WORK TASK
Scan the data beneath this task and copy each line that includes "face".

RECORDS PROVIDED: Begin

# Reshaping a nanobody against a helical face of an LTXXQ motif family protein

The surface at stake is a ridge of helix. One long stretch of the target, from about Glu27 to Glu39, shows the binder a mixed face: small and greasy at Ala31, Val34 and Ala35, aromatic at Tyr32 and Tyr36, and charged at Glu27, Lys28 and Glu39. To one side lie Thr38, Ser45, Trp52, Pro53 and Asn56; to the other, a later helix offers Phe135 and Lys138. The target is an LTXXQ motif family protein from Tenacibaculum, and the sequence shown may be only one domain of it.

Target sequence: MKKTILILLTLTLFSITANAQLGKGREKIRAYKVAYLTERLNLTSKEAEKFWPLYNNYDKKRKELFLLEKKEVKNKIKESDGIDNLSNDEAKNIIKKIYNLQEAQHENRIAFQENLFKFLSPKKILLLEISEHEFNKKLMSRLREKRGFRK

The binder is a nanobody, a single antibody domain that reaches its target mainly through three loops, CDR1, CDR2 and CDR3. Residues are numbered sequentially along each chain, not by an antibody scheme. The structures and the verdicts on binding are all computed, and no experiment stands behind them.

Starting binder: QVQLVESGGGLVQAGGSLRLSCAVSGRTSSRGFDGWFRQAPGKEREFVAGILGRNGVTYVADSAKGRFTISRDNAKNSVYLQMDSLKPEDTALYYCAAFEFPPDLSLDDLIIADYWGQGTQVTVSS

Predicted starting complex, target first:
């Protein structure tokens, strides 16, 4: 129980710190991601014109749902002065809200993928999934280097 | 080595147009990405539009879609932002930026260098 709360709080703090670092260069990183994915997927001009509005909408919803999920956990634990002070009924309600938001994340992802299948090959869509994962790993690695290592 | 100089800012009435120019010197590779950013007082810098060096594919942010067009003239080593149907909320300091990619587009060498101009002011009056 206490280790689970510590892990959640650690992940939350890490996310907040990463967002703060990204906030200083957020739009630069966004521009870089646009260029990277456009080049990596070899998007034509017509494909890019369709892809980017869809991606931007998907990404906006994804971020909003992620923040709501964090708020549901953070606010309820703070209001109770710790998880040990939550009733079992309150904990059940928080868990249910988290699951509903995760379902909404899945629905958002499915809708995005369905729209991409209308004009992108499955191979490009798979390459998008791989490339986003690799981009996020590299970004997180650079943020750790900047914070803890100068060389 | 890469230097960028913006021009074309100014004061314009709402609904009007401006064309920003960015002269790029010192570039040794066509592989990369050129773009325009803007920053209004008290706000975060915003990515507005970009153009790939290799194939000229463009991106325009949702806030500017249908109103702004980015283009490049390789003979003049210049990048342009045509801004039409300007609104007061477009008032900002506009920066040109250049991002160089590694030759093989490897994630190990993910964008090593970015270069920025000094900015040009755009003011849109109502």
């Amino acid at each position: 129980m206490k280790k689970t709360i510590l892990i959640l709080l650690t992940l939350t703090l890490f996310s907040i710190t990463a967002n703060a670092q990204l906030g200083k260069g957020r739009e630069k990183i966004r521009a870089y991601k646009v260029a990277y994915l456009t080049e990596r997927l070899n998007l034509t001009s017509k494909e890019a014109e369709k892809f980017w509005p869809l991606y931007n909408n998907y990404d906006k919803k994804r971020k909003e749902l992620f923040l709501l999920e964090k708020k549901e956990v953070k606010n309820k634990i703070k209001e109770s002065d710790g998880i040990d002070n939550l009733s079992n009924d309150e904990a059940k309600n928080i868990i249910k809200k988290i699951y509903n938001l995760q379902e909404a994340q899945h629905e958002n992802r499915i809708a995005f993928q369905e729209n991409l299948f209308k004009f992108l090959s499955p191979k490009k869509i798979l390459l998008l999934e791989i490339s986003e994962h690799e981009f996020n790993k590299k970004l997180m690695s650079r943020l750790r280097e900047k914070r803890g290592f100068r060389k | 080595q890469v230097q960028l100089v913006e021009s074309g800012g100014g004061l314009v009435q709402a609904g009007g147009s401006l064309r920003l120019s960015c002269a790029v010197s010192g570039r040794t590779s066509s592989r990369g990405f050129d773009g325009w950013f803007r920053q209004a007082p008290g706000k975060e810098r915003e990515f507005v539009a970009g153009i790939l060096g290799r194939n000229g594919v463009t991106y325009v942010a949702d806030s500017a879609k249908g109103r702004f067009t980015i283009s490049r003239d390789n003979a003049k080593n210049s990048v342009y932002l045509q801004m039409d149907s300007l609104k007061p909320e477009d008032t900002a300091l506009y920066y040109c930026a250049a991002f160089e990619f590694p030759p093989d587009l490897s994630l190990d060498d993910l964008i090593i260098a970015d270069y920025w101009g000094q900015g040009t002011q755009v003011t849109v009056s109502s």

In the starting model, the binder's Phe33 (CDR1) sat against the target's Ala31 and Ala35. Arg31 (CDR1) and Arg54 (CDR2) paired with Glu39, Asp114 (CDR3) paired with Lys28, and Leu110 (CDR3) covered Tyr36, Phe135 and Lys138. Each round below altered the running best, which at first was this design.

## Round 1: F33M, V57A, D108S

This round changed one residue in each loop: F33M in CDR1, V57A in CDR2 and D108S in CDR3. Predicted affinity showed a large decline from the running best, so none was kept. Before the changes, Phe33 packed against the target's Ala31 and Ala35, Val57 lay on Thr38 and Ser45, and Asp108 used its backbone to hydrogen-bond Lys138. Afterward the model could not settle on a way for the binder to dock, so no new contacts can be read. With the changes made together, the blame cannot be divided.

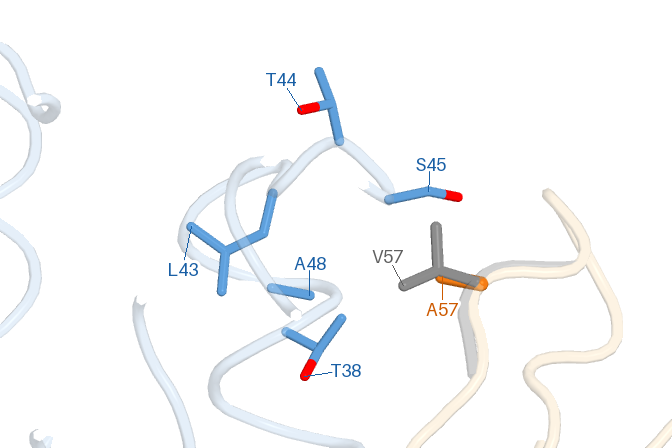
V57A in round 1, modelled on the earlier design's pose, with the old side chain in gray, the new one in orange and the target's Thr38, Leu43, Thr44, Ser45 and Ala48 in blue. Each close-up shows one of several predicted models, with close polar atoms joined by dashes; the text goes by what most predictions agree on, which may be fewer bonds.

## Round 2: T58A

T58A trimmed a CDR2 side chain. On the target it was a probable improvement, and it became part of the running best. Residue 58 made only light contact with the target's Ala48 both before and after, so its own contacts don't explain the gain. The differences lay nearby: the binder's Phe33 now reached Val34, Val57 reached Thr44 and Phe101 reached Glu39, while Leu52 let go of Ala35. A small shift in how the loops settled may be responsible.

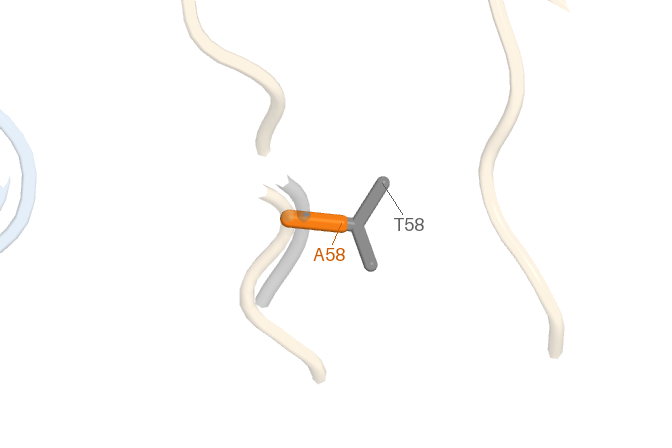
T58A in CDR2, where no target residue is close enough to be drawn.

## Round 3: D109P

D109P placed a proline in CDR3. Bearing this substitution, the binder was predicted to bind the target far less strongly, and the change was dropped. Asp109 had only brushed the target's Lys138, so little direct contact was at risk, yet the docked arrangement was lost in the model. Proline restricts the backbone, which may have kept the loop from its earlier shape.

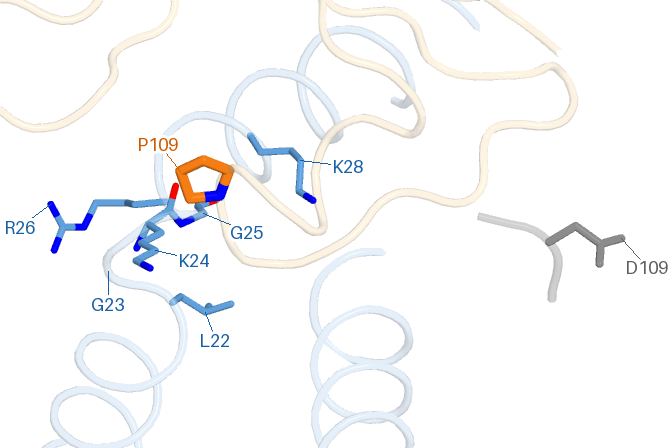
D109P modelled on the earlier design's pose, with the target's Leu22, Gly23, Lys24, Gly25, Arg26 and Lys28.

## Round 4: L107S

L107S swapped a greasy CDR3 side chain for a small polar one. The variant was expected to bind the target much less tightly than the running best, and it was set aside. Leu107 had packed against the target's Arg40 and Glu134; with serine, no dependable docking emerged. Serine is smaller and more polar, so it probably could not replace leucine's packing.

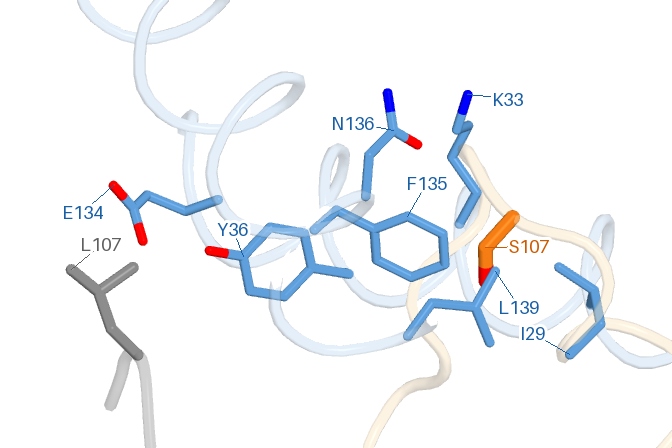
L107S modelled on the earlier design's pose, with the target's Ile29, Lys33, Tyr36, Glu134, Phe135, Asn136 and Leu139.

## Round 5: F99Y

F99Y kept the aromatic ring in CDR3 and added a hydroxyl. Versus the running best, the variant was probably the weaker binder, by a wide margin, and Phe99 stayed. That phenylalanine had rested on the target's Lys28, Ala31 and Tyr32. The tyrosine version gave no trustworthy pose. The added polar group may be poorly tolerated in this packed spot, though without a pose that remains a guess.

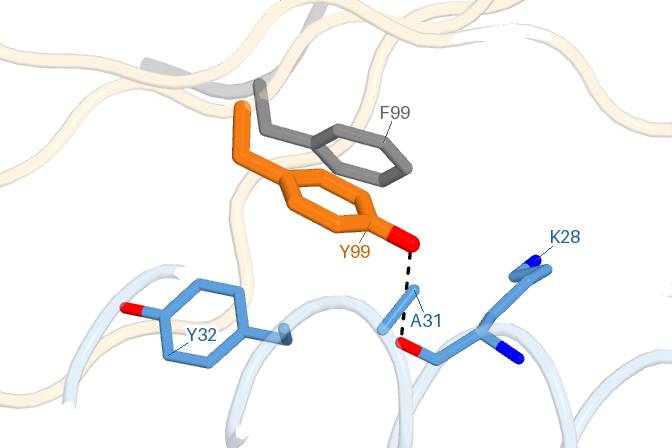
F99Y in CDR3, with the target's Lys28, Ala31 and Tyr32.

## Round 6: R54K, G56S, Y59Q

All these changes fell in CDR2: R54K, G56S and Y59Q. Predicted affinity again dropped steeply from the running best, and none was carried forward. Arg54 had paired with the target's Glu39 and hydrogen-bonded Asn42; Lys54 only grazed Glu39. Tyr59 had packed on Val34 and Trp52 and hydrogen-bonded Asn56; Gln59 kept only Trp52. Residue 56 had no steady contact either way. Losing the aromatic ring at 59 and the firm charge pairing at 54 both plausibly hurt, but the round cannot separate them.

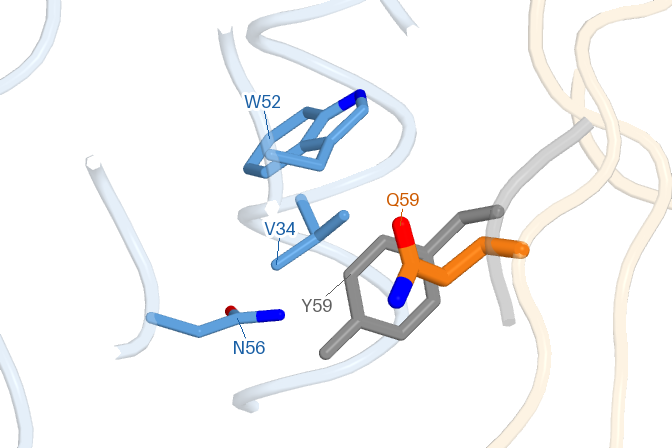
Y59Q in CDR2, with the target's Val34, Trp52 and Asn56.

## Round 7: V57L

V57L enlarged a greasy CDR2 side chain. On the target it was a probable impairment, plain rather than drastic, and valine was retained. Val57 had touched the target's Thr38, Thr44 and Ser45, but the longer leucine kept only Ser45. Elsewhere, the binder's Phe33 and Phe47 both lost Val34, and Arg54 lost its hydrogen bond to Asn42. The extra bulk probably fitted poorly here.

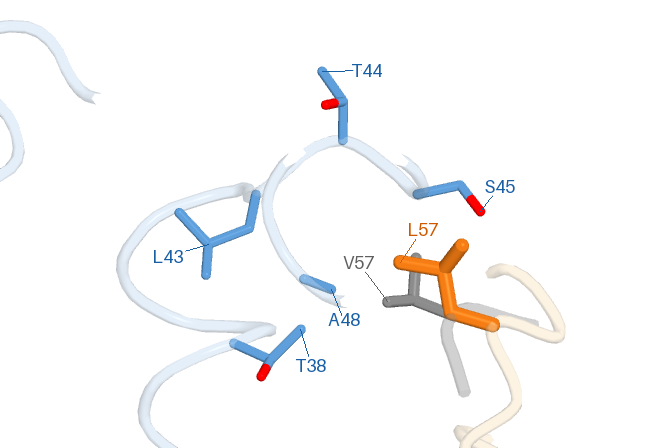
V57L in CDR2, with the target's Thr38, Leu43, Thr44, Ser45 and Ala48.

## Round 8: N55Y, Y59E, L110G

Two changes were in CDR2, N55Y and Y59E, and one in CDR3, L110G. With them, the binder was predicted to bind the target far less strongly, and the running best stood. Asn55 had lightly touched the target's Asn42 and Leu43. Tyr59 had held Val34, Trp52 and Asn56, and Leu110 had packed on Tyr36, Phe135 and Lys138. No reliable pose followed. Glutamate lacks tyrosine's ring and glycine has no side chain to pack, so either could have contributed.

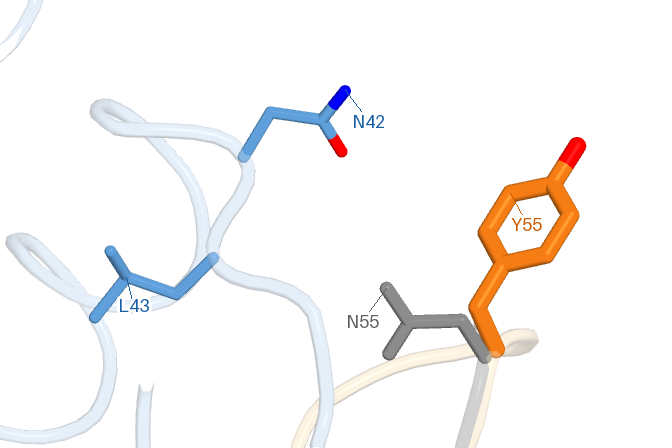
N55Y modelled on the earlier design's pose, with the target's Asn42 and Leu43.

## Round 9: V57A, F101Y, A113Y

RECORDS PROVIDED: End

YOUR SOLUTION
# Reshaping a nanobody against a helical face of an LTXXQ motif family protein
The surface at stake is a ridge of helix. One long stretch of the target, from about Glu27 to Glu39, shows the binder a mixed face: small and greasy at Ala31, Val34 and Ala35, aromatic at Tyr32 and Tyr36, and charged at Glu27, Lys28 and Glu39. To one side lie Thr38, Ser45, Trp52, Pro53 and Asn56; to the other, a later helix offers Phe135 and Lys138. The target is an LTXXQ motif family protein from Tenacibaculum, and the sequence shown may be only one domain of it.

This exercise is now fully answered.